* [Task to carry out]: Count up the lines below containing the word "bonds", and give the result with no other words.
[Entries shown — start]
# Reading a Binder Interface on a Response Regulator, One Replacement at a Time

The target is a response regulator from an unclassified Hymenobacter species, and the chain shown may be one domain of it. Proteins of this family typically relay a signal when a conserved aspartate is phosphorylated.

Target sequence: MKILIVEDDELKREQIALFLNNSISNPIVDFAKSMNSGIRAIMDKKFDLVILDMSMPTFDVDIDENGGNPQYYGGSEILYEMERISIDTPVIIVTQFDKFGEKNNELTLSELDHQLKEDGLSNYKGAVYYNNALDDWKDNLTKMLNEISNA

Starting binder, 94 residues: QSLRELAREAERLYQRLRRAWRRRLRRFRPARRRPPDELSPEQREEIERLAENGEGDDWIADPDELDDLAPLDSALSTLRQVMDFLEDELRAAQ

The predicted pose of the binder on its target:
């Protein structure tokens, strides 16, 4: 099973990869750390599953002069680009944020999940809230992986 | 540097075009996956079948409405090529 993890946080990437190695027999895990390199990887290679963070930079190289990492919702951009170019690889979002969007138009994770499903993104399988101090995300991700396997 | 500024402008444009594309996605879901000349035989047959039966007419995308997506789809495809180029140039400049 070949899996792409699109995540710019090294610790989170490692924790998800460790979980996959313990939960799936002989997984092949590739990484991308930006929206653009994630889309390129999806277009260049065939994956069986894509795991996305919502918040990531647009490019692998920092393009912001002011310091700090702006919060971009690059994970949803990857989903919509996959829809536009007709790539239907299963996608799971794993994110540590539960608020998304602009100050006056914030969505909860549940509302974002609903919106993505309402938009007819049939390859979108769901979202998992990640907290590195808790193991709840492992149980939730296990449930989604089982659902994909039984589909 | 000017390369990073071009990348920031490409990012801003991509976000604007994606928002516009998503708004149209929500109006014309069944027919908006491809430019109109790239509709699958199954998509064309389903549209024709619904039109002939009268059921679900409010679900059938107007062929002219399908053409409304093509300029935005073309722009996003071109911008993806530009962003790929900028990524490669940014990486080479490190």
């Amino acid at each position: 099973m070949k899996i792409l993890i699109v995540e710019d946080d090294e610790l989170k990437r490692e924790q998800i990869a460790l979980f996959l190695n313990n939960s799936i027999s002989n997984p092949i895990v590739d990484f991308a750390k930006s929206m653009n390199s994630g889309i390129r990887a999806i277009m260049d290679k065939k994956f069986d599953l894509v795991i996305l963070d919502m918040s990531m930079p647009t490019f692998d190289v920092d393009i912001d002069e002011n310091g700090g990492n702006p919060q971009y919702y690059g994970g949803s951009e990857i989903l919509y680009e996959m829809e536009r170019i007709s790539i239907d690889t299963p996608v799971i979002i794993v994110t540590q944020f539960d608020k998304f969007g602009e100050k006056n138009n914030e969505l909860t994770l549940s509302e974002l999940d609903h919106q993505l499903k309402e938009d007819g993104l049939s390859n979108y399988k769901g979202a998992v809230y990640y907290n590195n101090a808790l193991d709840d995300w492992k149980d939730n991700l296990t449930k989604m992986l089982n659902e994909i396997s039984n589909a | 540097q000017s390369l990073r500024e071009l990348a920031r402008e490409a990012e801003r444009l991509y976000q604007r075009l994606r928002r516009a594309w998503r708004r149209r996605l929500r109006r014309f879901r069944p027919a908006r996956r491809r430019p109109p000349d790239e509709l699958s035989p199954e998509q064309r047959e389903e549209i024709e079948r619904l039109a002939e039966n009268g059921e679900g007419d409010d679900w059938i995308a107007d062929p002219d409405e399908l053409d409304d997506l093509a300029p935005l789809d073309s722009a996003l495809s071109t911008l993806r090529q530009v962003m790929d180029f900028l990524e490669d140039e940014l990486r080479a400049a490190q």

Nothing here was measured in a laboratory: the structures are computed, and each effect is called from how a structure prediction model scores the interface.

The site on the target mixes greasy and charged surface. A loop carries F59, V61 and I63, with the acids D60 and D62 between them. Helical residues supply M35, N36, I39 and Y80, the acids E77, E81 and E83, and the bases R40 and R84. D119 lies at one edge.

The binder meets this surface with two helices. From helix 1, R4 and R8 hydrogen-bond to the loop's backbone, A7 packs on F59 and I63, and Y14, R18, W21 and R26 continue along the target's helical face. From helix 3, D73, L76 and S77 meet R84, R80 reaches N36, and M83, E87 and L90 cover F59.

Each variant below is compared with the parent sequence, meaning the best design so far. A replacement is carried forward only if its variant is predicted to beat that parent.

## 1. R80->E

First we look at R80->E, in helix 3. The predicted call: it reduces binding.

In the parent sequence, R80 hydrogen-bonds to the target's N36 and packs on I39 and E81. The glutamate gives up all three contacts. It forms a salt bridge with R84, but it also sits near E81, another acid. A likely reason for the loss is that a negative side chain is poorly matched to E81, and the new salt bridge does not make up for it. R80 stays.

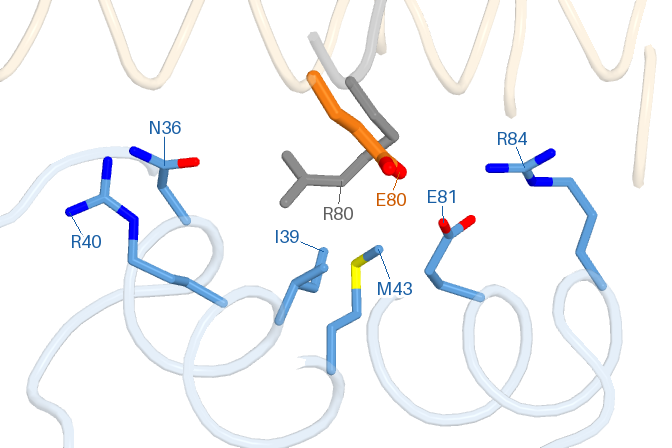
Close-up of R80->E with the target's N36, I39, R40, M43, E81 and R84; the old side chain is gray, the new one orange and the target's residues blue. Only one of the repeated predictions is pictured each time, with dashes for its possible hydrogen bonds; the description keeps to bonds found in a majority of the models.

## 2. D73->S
[Entries shown — finish]
[Entries shown — start]
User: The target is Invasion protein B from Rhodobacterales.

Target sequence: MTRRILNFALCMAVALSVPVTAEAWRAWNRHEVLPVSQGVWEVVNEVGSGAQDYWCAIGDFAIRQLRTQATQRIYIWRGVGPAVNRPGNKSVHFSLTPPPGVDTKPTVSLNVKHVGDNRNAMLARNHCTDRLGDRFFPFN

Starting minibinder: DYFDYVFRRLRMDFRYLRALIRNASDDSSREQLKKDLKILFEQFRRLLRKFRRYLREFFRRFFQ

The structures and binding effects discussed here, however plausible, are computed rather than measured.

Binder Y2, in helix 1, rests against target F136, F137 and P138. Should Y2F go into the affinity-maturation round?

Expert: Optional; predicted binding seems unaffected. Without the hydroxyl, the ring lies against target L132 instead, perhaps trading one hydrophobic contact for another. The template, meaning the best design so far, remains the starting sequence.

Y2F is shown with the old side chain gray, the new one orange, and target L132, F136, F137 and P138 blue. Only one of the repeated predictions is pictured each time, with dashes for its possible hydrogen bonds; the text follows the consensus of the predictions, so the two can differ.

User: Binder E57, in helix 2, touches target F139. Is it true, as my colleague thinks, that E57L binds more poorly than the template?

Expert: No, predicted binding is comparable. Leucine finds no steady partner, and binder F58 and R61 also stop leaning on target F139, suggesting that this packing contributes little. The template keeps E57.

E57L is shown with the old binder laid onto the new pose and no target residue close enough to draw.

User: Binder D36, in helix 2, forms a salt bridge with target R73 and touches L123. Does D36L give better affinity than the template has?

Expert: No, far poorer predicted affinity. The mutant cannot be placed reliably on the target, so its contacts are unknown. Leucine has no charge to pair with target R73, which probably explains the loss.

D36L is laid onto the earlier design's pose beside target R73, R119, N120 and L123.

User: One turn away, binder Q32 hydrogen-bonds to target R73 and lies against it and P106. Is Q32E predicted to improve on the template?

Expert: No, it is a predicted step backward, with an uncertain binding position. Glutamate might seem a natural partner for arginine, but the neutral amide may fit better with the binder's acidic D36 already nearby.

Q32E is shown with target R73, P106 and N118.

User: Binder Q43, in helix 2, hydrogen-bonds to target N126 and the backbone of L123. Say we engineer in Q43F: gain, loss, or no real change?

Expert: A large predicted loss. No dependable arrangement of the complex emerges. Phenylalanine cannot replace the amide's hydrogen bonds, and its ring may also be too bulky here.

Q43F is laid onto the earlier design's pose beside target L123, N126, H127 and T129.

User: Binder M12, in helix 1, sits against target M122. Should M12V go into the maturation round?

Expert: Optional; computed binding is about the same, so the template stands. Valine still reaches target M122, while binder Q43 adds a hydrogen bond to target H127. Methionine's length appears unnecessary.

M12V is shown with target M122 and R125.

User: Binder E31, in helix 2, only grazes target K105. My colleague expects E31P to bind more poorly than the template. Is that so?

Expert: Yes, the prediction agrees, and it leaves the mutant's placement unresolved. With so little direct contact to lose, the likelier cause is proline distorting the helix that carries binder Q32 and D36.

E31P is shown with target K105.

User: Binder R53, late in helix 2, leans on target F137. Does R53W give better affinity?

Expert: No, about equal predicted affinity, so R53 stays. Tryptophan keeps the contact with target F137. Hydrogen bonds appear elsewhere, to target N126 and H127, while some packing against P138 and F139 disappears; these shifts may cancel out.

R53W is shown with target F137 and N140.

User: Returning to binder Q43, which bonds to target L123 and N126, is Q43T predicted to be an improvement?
[Entries shown — finish]
* [Answer for the task]: 8